GF: Time. We were operating at such a fast pace in MVP mode, overhauling our web products almost exclusively while I was at dictionary.com. We also implemented Etica Sheriff and Etica into our newsletter design and social media assets.

Despite the scale of the brand, our team at dictionary.com was relatively small so prioritisation was critical. We just never got time to overhaul the mobile apps.

The company was sold in April of 2024, and the redesign halted. Sadly, I won’t be able to bring Etica Sheriff and Etica into the apps, nor will I be able to update and modify the MVP web implementations. I still lose sleep over the relative type scales, various spacings on the homepage, and the new article design we left in the hopper. But I’m proud of the massive directional change we were able to accomplish. We left the new owners with great typefaces and a solid foundation upon which to build.

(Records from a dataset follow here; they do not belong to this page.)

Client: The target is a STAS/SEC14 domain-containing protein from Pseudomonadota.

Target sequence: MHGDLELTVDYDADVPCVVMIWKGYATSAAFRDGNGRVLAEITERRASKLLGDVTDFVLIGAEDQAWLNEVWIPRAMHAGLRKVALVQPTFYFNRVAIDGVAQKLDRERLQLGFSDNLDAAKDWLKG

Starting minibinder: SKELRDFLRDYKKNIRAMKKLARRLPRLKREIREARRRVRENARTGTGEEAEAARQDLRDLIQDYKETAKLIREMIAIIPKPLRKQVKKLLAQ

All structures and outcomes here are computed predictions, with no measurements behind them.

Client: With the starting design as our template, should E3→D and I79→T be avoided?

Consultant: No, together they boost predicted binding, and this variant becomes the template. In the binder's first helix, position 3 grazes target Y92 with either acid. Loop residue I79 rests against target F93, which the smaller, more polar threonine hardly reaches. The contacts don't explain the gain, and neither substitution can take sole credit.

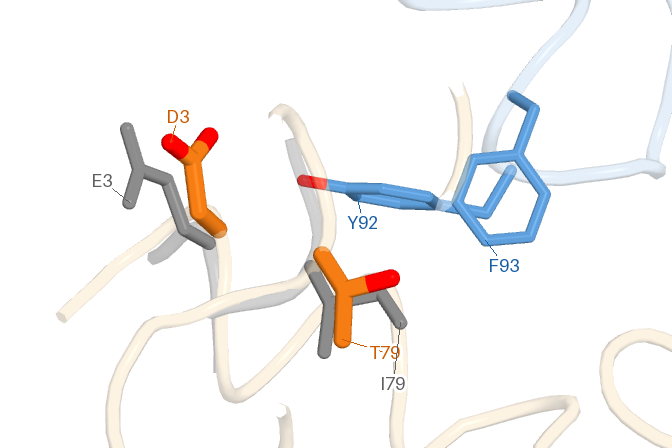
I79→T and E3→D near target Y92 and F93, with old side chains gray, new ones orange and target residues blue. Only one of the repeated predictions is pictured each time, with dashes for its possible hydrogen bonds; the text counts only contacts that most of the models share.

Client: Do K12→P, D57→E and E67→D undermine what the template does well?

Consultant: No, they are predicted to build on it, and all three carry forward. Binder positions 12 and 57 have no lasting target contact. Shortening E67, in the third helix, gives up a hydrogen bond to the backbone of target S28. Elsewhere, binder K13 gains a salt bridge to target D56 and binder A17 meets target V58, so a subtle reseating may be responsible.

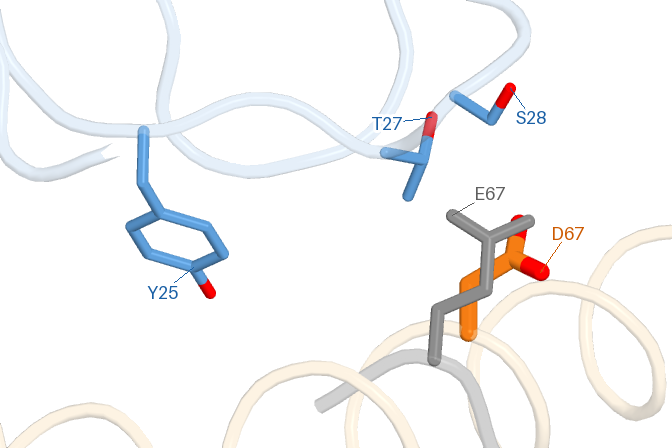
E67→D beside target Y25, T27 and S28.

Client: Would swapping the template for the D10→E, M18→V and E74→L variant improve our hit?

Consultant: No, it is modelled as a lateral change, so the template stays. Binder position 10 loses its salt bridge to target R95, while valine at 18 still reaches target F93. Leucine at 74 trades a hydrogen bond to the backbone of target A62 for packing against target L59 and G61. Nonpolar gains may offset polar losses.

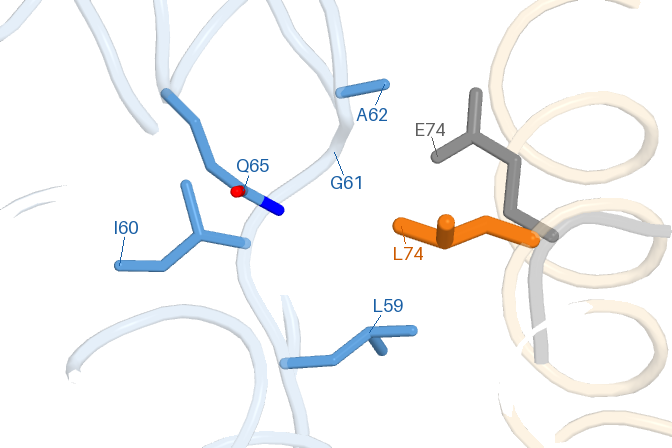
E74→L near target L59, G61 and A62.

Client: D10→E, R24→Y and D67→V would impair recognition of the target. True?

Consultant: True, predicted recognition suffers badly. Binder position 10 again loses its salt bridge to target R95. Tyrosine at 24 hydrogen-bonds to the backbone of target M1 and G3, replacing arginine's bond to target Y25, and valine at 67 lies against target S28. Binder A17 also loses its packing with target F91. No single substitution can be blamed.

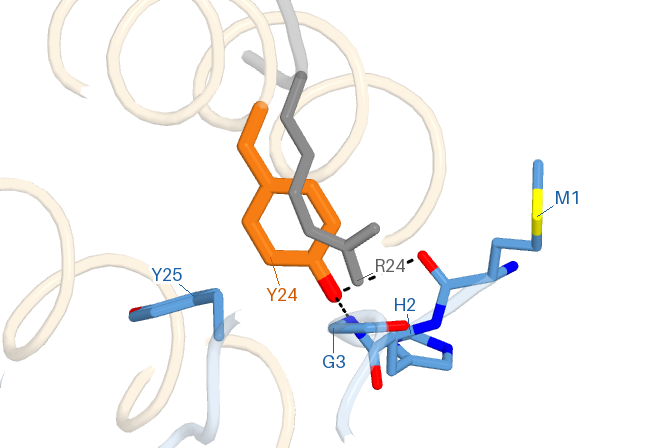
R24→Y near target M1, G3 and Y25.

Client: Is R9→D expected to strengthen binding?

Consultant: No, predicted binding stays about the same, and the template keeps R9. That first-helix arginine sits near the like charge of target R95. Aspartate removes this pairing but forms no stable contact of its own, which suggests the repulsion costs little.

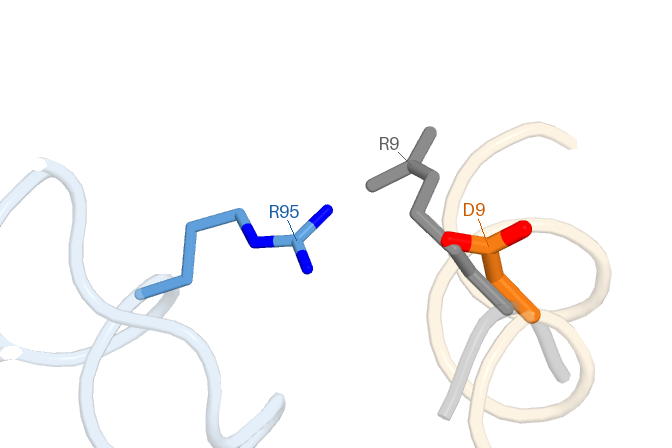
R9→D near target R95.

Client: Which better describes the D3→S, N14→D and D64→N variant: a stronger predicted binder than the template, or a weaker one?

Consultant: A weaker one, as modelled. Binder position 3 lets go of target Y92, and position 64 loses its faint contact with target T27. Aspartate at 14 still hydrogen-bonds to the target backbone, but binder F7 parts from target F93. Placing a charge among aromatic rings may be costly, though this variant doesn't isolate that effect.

TT: Thank you for your time and for quickly summarizing such extensive work. It’s great to see our typefaces being used to enthusiastically celebrate words and language.
GF: You’re welcome! Thanks for allowing me to discuss the project.



 

The voice of meaning
Finding just the right word for a given situation can sometimes be difficult, especially when a modern connotation diverges from its historical denotation. That’s when dictionaries are helpful. The process undertaken for the dictionary.com and thesaurus.com overhaul was extensive, detailed, and eventually a success for language lovers and utility seekers alike. We are proud to see LFT Etica and Etica Sheriff, the charming and balanced duo for any application, used as the voice of meaning in this solid rebrand.